Last evening, we watched Oliver Sacks: His Own Life.
What a life story, with tremendous personal troubles that were mirrored by remarkable accomplishments!
The following is from my post on August 31, 2015, after Sacks died.
Like many, I too read more than one obituary piece on Sacks. In this one, at the New Yorker, I found something especially insightful:
He resisted the powerful current of modern practice that seeks the generic. He rejected a monolithic mindset, and retrieved the individual from the obscuring blanket of statistics. This put him outside of the academy, exiled to chronic-care institutions. Through his writing, Sacks ultimately received recognition for advancing a unique form of clinical scholarship that was largely abandoned: the study of the single person within the context of his own life. Ever the acute observer, his case histories confirmed that under a single diagnostic term was a spectrum of human biology. No two patients are ever the same, he emphasized. ...Against the generic. No two patients are ever the same.
Every dimension of the patient was meaningful in his thinking.
Powerful ideas. Ideas that are relevant not only to the medical practice alone and, instead, they are applicable to every walk of life. We often forget that no two people are the same.
In any professional practice, there is a reason, I suppose, that we go with the generic--it is "cost efficient." But then, I have problems getting even the best fitting shoe because my feet are not the generic 7.5 size! If that is the problem with the feet, then think about the brain, the biochemistry, the ...
Even though Sacks kept the individual patient in the front and center,
This did not mean Sacks was a Luddite. He was an avid reader of scientific journals, fascinated by scientific advancements in imaging the nervous system at work. He engaged in dialogue with Nobel laureates and lab scientists about the nature of consciousness, providing what they lacked—the insights of a naturalist, a field worker.Sacks showed us that being an "artisan" didn't therefore automatically mean being opposed to scientific and technological advancements. He made it seem easy how to use those advancements in order to make his individual-centered approach that much more rewarding to his patients.
I saw Sacks in person, and heard him, when he was in Portland on a book tour, which was soon after the publication of Uncle Tungsten. Even from the back rows of the auditorium, it was clear that he was full of energy. I had no idea at that time about the complicated and miserable life that he had lived in his younger years; reading about those made me appreciate his energy and commitment all the more.
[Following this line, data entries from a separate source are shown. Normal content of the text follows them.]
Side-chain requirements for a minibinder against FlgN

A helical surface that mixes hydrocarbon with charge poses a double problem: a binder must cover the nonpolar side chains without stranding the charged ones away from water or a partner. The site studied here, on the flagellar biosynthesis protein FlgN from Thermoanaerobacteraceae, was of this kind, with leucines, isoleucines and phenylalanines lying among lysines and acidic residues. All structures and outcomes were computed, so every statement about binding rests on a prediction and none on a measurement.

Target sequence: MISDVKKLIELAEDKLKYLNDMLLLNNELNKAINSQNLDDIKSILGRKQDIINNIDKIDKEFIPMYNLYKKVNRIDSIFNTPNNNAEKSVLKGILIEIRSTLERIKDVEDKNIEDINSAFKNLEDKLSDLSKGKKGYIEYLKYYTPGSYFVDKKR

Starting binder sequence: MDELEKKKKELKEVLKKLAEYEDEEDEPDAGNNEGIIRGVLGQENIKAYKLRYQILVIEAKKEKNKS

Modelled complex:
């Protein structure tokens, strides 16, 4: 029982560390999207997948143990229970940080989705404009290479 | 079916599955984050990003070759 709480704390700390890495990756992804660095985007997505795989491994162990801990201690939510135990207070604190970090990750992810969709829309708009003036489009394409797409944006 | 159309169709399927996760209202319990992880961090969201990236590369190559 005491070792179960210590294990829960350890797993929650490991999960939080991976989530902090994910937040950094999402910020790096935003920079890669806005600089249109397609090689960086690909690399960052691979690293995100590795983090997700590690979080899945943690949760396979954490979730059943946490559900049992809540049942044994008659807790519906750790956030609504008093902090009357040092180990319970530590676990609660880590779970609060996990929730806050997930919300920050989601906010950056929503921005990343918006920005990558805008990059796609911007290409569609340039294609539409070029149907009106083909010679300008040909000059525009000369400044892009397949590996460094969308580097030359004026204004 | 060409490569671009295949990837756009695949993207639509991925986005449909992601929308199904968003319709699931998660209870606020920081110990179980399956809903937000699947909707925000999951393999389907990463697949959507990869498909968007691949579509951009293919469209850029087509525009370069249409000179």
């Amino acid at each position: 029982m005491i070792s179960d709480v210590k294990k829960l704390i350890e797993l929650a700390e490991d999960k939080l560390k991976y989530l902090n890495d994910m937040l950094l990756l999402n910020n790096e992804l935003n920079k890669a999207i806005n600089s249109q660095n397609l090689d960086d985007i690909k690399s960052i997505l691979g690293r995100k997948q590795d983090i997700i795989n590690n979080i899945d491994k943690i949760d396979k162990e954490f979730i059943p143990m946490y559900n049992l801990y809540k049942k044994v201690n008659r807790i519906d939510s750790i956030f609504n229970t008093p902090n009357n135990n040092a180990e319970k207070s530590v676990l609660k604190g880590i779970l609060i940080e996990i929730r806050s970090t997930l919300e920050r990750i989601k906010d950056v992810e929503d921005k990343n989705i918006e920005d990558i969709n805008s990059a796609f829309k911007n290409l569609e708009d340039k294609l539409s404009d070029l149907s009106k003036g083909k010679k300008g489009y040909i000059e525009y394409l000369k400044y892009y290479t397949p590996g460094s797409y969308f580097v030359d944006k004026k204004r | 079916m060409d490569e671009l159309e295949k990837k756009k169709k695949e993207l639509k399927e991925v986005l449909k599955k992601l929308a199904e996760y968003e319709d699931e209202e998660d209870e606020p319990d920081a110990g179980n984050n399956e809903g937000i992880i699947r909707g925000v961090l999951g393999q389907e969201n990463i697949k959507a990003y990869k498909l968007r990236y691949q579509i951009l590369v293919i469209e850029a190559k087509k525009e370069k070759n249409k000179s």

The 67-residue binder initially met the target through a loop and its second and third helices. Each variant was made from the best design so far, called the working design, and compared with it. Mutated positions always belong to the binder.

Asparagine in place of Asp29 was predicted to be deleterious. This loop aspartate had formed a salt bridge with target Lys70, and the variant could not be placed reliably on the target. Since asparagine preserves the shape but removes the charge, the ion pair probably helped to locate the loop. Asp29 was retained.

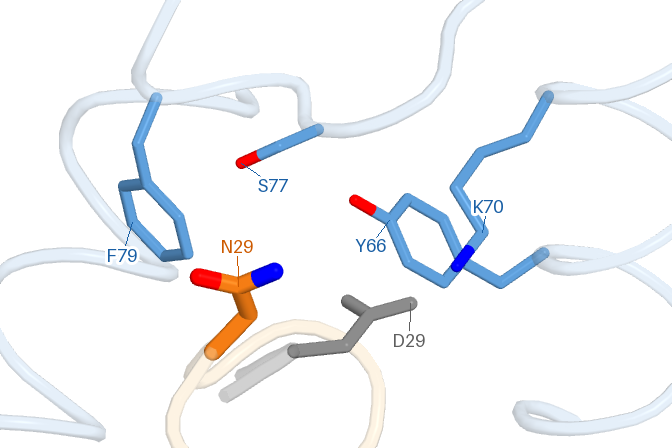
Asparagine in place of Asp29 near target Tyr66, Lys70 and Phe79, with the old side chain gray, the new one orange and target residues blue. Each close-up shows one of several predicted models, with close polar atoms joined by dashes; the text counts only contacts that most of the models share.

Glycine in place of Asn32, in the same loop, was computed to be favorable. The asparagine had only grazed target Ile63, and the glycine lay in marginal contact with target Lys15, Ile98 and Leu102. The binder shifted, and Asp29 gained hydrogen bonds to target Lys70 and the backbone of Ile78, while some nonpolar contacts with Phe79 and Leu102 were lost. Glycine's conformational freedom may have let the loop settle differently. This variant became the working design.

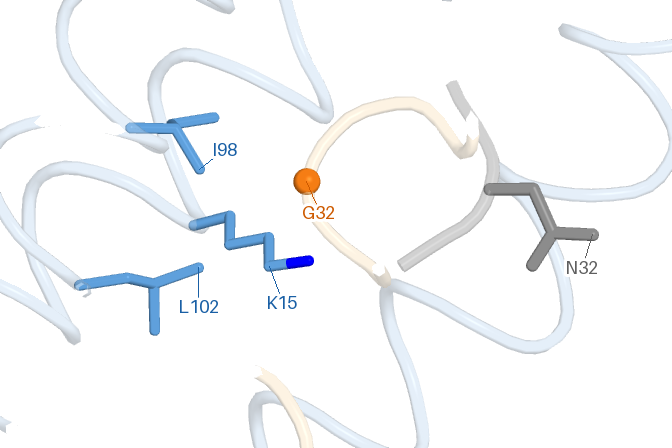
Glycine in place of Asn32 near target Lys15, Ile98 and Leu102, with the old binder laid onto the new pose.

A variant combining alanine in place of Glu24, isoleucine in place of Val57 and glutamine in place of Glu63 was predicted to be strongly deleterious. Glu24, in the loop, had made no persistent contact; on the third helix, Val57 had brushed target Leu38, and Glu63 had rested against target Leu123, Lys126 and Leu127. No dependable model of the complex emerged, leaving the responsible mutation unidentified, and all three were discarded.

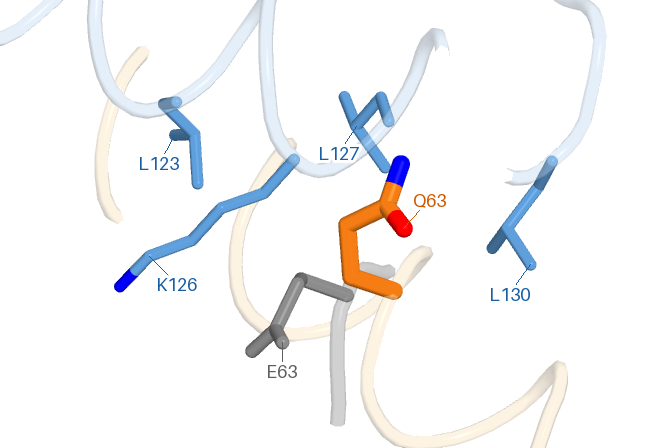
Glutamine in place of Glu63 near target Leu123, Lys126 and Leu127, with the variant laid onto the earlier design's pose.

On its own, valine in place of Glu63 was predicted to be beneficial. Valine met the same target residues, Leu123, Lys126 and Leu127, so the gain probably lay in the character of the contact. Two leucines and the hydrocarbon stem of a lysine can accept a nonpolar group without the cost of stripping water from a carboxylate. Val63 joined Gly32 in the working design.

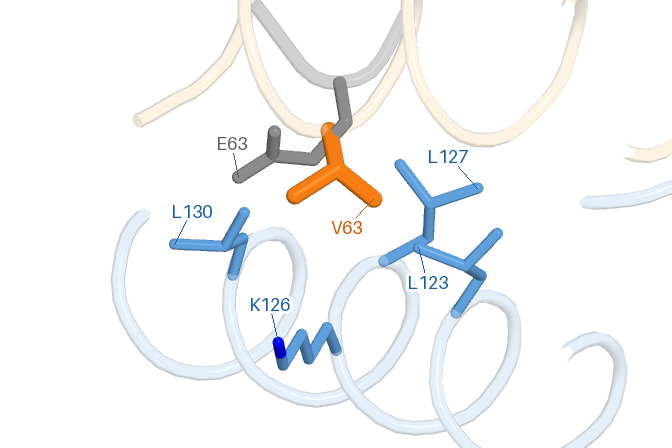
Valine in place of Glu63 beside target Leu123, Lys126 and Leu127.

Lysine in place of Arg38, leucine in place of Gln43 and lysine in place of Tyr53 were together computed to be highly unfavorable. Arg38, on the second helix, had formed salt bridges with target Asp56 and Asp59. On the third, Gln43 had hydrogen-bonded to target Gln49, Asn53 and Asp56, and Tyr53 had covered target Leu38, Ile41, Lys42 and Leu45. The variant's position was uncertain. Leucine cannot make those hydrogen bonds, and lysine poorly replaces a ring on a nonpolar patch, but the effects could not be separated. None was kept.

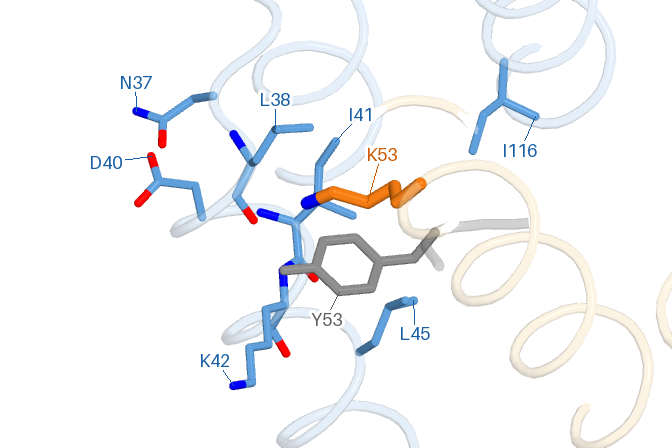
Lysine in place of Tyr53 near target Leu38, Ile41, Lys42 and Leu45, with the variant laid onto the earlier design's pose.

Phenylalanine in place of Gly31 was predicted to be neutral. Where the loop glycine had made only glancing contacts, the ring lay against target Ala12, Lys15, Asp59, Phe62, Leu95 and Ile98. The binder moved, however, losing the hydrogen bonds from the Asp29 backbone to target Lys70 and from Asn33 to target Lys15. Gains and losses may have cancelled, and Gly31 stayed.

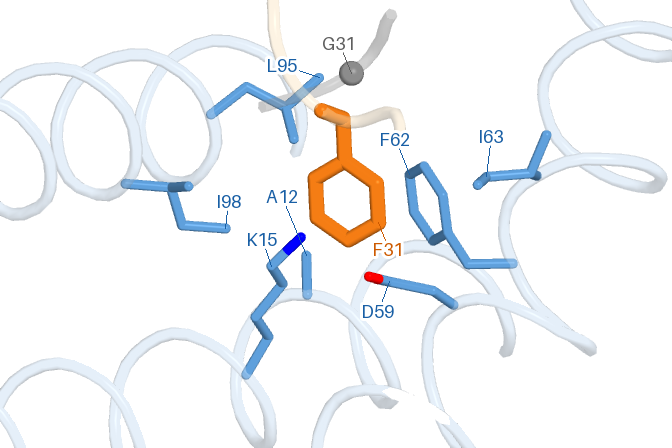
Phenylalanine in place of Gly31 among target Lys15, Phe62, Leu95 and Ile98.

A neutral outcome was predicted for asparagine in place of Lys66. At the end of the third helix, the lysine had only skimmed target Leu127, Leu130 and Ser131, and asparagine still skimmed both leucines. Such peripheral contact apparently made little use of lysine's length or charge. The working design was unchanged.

His own words, from a couple of weeks ago, seem to be the best way to end this post, especially because of the references to the meaning of life and inner peace and happiness, about which I often blog:
And now, weak, short of breath, my once-firm muscles melted away by cancer, I find my thoughts, increasingly, not on the supernatural or spiritual, but on what is meant by living a good and worthwhile life — achieving a sense of peace within oneself. I find my thoughts drifting to the Sabbath, the day of rest, the seventh day of the week, and perhaps the seventh day of one’s life as well, when one can feel that one’s work is done, and one may, in good conscience, rest.